The latest report from UK shopping centres body BCSC and property advisor CBRE has added weight to the argument that LED lighting has become crucial to energy efficiency improvements and the valuation of malls.

Making malls energy efficient adds five per cent to their value"

British Council of Shopping Centres

The report on the environment and rationale for sustainability has taken a deliberately financial stance on enhancing the value of shopping centres and estimated that making malls energy efficient adds five per cent to their value.

BCSC president and chief executive of UK property investor Hammerson, David Atkins, said: 'In the past reports have tended to be either very theoretical or very technical. This is one of the first attempts to present the arguments in a straightforward and logical way to those who may be making or advising on sustainability strategies and to put numbers on the topic.'

He added: 'There is no doubt that the potential upside of investment per pound is highest among those schemes which may have adopted more of a "sticking plaster" approach to maintenance and replacing equipment in the past.'

Rebecca Pearce, EMEA head of sustainability at CBRE, who authored the report, said it is an attempt to persuade sceptics and, analysing 35 centres across the spectrum of malls, the report has sought to provide evidence that it is something any landlord can achieve.

The single most positive thing that could be done to improve energy efficiency in shopping centres is undoubtedly the installation of LED lighting"

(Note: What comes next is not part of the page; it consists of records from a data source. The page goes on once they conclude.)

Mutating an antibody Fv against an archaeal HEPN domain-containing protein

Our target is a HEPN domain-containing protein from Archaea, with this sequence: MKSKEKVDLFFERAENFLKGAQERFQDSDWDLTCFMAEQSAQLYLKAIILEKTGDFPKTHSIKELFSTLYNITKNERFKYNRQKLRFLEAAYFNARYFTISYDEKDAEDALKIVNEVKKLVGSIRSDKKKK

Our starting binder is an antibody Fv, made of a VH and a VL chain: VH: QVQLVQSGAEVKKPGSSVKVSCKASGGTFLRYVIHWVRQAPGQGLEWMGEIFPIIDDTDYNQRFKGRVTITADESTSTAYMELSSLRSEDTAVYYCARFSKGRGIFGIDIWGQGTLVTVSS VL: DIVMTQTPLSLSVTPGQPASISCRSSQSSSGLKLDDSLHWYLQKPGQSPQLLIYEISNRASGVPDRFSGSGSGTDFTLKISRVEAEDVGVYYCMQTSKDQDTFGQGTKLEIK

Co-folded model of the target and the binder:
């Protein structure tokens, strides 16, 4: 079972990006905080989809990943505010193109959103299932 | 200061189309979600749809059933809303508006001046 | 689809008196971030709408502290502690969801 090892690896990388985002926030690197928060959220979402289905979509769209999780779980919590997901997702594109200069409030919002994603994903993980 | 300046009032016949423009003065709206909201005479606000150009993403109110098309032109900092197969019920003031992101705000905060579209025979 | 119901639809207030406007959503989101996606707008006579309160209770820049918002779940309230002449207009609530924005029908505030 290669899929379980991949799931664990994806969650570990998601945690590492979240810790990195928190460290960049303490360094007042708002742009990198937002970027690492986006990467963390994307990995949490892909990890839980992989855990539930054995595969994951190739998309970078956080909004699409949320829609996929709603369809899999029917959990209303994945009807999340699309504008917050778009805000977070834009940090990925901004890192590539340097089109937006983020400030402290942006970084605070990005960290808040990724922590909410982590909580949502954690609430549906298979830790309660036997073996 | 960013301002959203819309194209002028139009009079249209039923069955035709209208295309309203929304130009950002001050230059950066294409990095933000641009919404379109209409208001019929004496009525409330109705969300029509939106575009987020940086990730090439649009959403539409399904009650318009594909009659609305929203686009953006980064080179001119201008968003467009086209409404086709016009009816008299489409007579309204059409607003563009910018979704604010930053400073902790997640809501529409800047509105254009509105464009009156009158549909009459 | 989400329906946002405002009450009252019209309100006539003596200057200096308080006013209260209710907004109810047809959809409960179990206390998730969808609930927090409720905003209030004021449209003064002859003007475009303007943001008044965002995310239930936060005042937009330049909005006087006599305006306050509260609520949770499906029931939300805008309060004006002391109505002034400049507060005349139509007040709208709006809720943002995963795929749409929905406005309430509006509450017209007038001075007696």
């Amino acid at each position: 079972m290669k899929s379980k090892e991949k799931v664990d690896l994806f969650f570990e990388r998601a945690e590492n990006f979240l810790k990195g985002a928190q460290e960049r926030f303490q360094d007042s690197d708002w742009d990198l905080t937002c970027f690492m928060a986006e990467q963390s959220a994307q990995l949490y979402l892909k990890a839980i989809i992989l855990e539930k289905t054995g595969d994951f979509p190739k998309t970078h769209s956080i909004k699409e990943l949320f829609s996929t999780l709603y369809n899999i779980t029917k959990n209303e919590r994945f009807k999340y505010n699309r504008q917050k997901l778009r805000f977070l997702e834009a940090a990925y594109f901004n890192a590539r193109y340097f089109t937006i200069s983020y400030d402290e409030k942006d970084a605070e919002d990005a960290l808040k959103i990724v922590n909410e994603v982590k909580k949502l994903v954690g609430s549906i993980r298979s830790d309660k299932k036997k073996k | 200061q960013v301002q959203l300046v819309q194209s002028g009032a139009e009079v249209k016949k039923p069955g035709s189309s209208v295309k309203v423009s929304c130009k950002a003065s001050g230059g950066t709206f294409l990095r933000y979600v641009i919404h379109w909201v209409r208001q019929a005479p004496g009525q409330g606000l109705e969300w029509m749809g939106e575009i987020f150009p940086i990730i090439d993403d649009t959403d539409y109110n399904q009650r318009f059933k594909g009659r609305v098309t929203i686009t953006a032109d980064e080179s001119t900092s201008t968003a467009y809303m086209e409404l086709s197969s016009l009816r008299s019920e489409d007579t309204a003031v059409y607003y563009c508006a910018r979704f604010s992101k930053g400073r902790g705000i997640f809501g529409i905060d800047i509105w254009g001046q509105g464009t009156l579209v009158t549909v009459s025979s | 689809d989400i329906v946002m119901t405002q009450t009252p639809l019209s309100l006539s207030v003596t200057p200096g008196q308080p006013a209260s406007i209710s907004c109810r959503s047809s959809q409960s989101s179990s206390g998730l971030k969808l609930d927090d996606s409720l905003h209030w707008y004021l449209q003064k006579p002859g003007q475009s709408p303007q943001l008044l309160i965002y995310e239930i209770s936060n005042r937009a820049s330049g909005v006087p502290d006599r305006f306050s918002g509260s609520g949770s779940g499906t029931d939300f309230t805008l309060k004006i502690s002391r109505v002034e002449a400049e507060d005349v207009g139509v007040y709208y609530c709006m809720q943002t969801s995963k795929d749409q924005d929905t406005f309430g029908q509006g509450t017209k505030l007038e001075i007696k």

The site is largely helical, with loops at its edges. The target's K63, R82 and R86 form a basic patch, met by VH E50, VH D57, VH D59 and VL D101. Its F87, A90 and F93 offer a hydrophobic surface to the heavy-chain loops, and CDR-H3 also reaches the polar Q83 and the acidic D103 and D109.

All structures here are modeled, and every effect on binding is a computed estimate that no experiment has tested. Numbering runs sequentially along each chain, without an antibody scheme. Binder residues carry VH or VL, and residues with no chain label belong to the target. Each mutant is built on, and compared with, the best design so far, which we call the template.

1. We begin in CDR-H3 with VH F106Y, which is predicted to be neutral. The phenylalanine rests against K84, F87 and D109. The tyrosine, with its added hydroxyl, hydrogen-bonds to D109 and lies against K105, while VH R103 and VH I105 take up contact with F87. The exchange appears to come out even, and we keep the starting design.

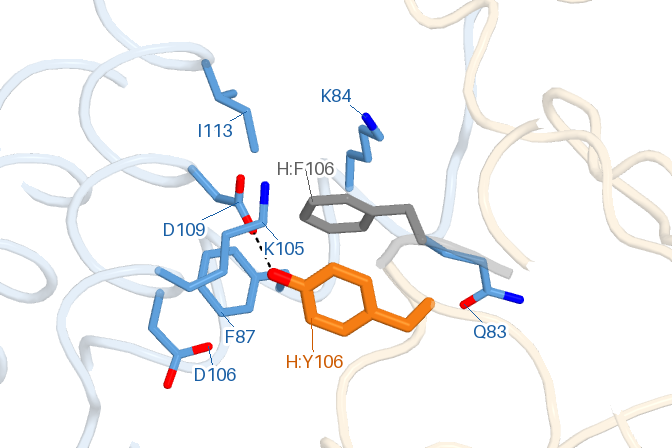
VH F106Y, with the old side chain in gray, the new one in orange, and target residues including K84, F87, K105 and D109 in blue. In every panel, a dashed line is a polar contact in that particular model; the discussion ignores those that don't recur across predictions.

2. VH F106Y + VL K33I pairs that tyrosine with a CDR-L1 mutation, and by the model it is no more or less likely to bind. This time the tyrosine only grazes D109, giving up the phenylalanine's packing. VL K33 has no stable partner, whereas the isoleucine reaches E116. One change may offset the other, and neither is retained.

Heino Vink, Multi Corporation

'The crux of the report is to show that sustainability is worth investing in,' she said. 'The most obvious is replacing existing lighting with LED lighting and really we are beyond the time to justify this and to the point of saying ‘just get on and do this guys’.'

Heino Vink, COO of Dutch-based shopping centre giant Multi Corporation, has also backed LED lighting replacement and, speaking at an International Council of Shopping Centres event in London last month, said: 'Looking at the single most positive thing that could be done to improve energy efficiency in shopping centres, it is undoubtedly the installation of LED lighting.'

Davinder Jhamat, head of research and education at BCSC, said that the breadth of shopping centres reviewed showed that the biggest gains may be in those older, secondary schemes which lacked investment during the austerity years. 'The case for LED lighting is very well proven. How difficult is it, after all, to change a light bulb? We’re not talking about the lifts or major HVAC changes. But this is also not just about the corporate level, it needs to be embedded.'

Comments 1

By 1993, glass fibre optics functional architectural lighting (GFO) was used in a large shopping center in England. It is more sustainable, as long as wanted, than LEDs (just replace 6,000-hour lamps that each power up to 32 points of high equal level light). Distruptive changes in lighting installation are also avoided when LED light level falls below what is needed for the application, and the entire system has to be replaced.